One need only take a glance off the sea wall to realize that he has effectively chased most of these boaters — and their money — off to other less formidably guarded and more hospitable ports. That is, until the boaters win their lawsuits against the city, which have been upheld in other similar waterways along the coast of Florida.

Meanwhile, downtown merchants are hurting.

What Spanish tradition should the mayor apply in dealing with the case of Murphy McDaniel, whose Avalon Carriage Company is in debt with apparently no way out?

Give Boles credit, he apparently realizes that Debtor’s Prison was a British, not Spanish tradition. A jail cell isn’t the answer to this one.

His Commission is considering adopting an ordinance that may cause McDaniel’s company to fail. The mayor must be falling back on the Spanish tactics of not allowing English and other merchants to trade in Spanish territories.

A captain/merchant named Jenkins tried to do it, and a Spanish commander cut off his ear. This started The War of Jenkins’ Ear, which was fought around the world.

Joe Boles is not going after McDaniel’s ear; he is going after his company — kicking the chair out from under his business, be hanged the rope around his neck! (This would also knock the legs out from under an investor who is battling McDaniel in court. Why risk a law suit now from a contingency attorney, when the whole matter will most likely be moot in six months time?)

Once the mayor shuts down Avalon, he seems to assume other smaller businesses will come in and take its place.

The owners of carriage businesses in Charleston, whose carriage ordinance may be imposed on St. Augustine, say none of them would have gone into business if this code had been in place when they first considered the opportunity. The adoption of a similar ordinance here will greatly hinder any businessman’s ability to run a profitable carriage enterprise.

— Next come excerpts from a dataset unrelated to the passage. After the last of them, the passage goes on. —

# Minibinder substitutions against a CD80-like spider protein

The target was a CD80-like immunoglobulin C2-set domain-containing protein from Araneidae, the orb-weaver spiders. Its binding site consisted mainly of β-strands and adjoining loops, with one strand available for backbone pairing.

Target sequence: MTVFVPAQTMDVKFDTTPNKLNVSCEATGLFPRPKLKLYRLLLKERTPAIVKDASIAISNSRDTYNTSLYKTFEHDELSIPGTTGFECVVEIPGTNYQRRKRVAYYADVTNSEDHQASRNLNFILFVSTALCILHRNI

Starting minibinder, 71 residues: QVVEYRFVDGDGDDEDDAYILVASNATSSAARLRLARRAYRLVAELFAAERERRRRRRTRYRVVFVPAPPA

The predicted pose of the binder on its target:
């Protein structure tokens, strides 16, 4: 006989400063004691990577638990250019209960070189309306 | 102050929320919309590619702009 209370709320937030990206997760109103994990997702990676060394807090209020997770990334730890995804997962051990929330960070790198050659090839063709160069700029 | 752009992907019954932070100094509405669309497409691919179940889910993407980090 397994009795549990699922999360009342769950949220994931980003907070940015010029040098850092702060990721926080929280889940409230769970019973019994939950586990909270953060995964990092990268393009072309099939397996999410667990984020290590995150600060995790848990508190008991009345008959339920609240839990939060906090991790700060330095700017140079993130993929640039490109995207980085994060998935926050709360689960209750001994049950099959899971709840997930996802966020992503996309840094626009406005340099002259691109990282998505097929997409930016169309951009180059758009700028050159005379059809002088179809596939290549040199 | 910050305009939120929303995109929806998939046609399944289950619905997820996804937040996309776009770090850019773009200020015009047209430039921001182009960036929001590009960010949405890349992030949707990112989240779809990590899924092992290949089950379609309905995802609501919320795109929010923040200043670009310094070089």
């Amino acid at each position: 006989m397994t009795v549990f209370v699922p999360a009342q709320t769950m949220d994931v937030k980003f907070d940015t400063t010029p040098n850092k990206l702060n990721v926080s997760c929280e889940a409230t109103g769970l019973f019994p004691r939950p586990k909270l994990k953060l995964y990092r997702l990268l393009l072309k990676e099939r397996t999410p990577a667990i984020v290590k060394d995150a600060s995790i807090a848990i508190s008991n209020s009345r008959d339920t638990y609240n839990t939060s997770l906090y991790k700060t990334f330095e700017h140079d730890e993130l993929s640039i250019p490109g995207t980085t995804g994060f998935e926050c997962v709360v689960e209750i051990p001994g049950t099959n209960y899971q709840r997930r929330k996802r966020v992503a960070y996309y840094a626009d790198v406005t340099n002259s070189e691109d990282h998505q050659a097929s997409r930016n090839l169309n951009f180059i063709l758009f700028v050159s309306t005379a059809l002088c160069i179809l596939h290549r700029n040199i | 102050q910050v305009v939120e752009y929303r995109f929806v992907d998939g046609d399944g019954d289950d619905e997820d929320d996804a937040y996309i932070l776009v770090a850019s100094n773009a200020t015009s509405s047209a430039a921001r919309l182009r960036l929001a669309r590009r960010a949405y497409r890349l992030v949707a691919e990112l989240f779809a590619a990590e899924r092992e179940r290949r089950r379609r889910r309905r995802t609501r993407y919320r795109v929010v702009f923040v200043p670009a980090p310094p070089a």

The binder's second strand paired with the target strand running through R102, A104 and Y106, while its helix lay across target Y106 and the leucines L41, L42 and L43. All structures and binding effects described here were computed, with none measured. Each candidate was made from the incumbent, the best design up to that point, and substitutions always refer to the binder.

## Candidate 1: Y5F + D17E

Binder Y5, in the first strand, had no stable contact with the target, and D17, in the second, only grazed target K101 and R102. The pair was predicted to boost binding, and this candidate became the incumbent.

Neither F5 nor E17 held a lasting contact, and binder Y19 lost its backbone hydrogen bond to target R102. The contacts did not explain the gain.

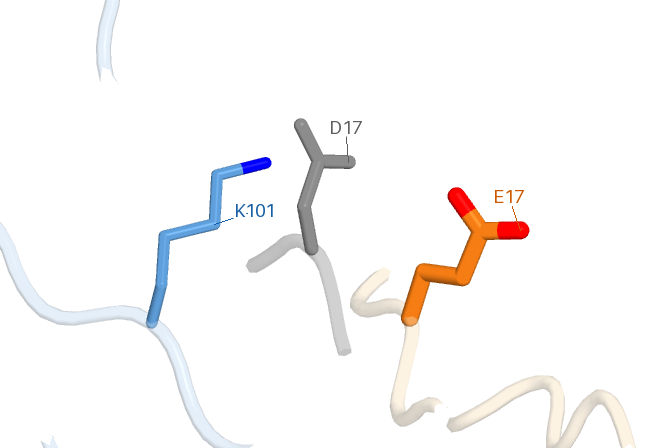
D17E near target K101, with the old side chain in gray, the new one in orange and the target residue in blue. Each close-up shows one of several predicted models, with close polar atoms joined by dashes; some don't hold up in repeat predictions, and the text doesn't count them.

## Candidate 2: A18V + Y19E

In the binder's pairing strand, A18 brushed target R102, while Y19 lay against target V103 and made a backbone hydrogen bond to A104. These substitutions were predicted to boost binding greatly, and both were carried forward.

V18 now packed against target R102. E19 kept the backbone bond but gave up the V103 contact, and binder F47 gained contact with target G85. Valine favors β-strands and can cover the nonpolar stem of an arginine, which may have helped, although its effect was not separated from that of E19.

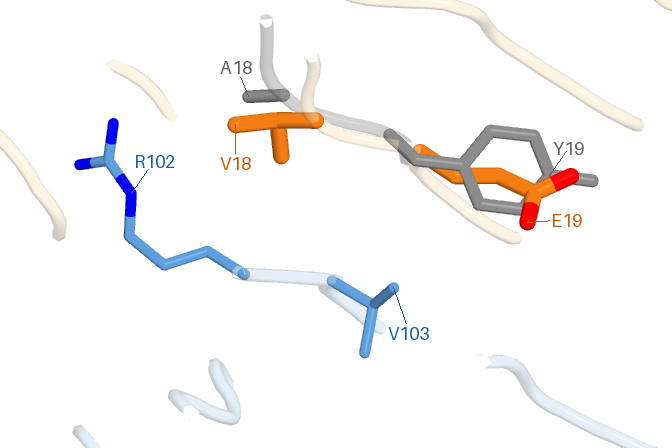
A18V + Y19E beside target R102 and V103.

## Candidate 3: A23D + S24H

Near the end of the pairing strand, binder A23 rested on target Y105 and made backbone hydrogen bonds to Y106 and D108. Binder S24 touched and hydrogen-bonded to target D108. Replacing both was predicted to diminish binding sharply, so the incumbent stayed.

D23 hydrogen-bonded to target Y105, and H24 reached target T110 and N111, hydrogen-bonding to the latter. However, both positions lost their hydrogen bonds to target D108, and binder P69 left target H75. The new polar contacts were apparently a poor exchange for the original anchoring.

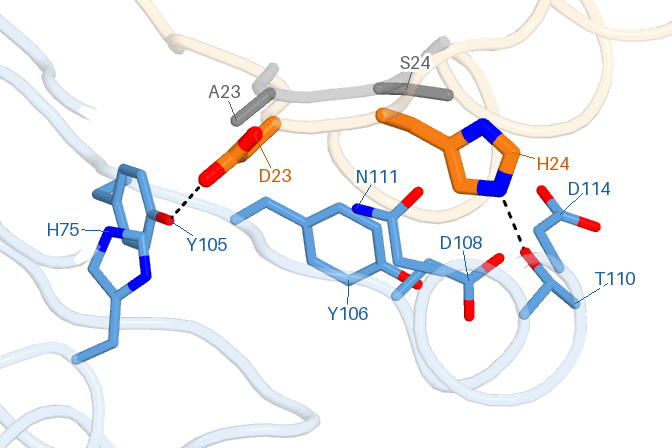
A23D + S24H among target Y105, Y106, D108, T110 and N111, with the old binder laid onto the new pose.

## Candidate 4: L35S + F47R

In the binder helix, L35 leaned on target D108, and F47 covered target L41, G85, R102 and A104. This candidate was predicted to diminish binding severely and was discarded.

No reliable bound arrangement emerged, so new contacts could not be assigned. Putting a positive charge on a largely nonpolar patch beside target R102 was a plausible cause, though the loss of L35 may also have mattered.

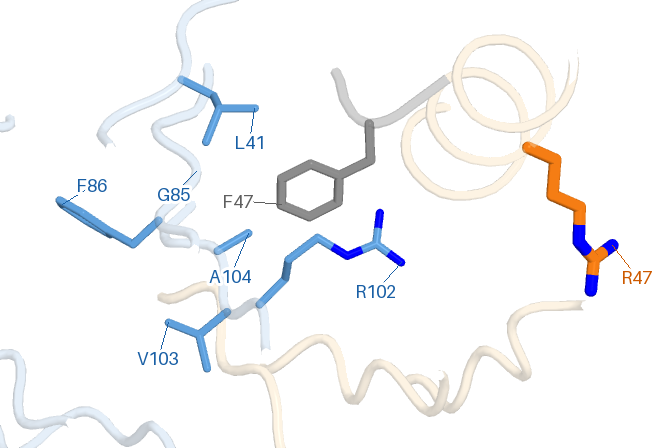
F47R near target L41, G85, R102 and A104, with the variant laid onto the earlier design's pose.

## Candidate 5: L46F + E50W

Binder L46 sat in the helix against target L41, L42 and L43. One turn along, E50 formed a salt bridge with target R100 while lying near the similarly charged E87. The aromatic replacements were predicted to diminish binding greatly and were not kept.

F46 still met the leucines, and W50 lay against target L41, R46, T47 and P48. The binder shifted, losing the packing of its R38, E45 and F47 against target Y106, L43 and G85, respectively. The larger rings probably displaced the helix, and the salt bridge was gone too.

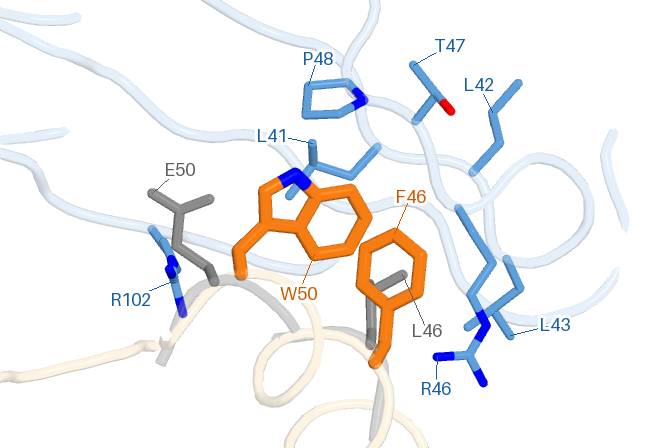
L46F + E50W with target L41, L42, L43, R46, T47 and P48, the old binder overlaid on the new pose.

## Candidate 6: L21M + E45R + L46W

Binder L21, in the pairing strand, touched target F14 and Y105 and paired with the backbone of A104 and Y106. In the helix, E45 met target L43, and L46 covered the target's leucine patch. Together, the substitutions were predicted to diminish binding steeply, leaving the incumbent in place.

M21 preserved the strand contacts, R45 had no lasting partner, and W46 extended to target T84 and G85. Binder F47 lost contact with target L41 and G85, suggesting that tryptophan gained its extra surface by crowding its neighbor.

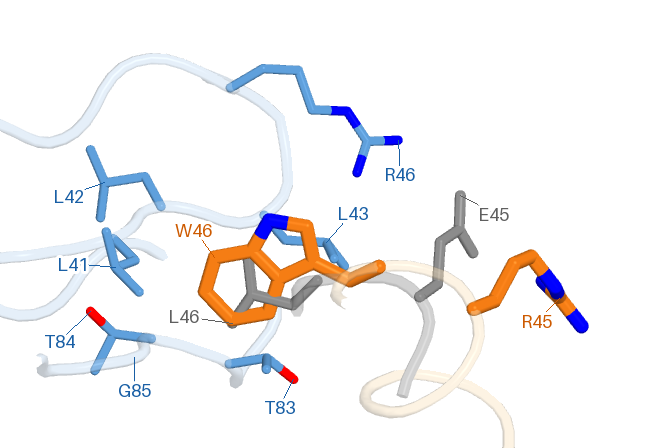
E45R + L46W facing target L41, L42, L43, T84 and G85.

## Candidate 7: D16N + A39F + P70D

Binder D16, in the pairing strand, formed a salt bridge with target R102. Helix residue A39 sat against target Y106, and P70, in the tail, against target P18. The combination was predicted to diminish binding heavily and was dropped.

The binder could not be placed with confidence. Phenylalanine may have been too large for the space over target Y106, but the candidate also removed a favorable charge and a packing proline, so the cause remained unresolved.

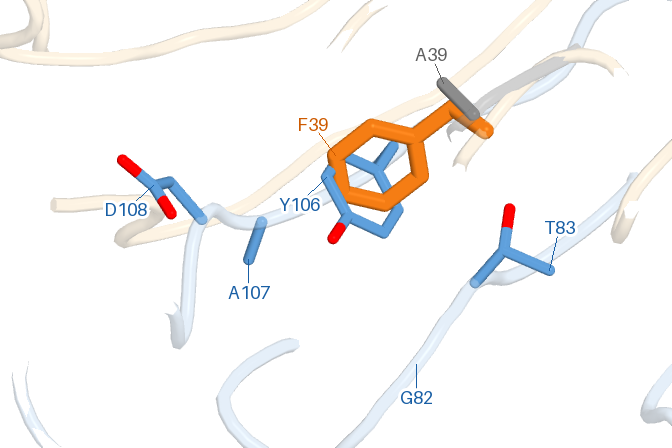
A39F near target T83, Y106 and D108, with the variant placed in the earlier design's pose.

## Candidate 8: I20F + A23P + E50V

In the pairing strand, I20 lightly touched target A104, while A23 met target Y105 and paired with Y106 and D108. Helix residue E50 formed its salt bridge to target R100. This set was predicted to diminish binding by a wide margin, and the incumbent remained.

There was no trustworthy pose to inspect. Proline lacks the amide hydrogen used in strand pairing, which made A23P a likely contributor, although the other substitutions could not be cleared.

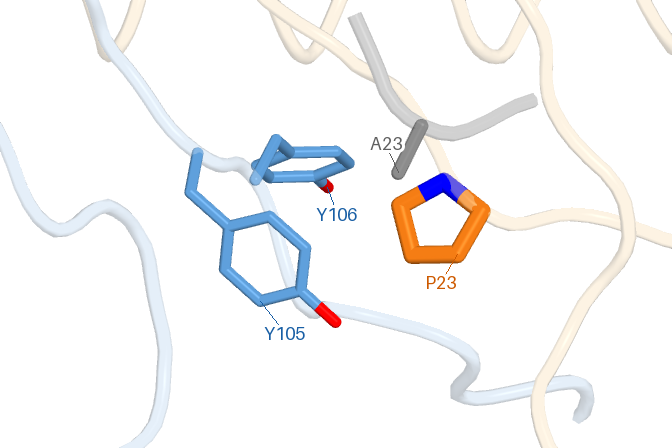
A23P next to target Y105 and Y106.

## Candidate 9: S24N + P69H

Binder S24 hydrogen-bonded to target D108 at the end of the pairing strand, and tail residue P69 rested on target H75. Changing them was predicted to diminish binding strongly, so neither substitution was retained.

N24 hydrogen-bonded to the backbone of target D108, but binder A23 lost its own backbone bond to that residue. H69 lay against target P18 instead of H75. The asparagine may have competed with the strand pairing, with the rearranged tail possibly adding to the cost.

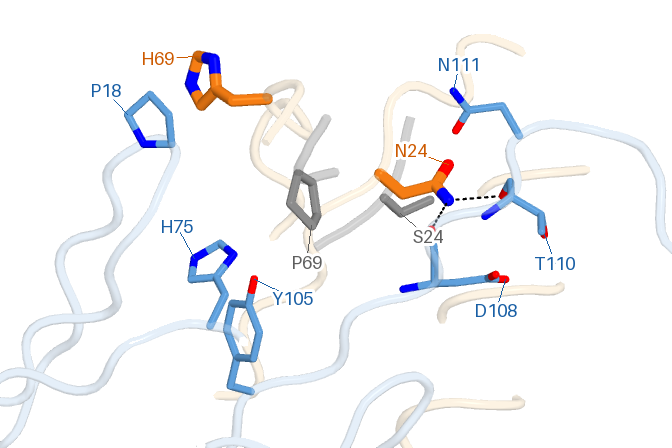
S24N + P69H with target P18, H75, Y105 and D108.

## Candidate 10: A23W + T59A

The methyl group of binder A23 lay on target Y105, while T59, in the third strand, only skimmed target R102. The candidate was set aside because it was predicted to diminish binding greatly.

And this is where Mayor Boles legacy departs from Menendez’s. The horse is at the core of St. Augustine’s founding, also at the center of the Flagler Era and into the 20th century.

Unfortunately, part of Boles’ legacy will likely be the death of the carriage/horse tradition in St. Augustine, a few years before its 450th anniversary celebration arrives.

By Terry Herbert

St. Augustine expatriate Terry Herbert is an author, screenwriter, storyteller and former news director at WMSL in Athens, Ga. From 2004-2010, he worked as a carriage driver and tour guide in St. Augustine’s Historic District.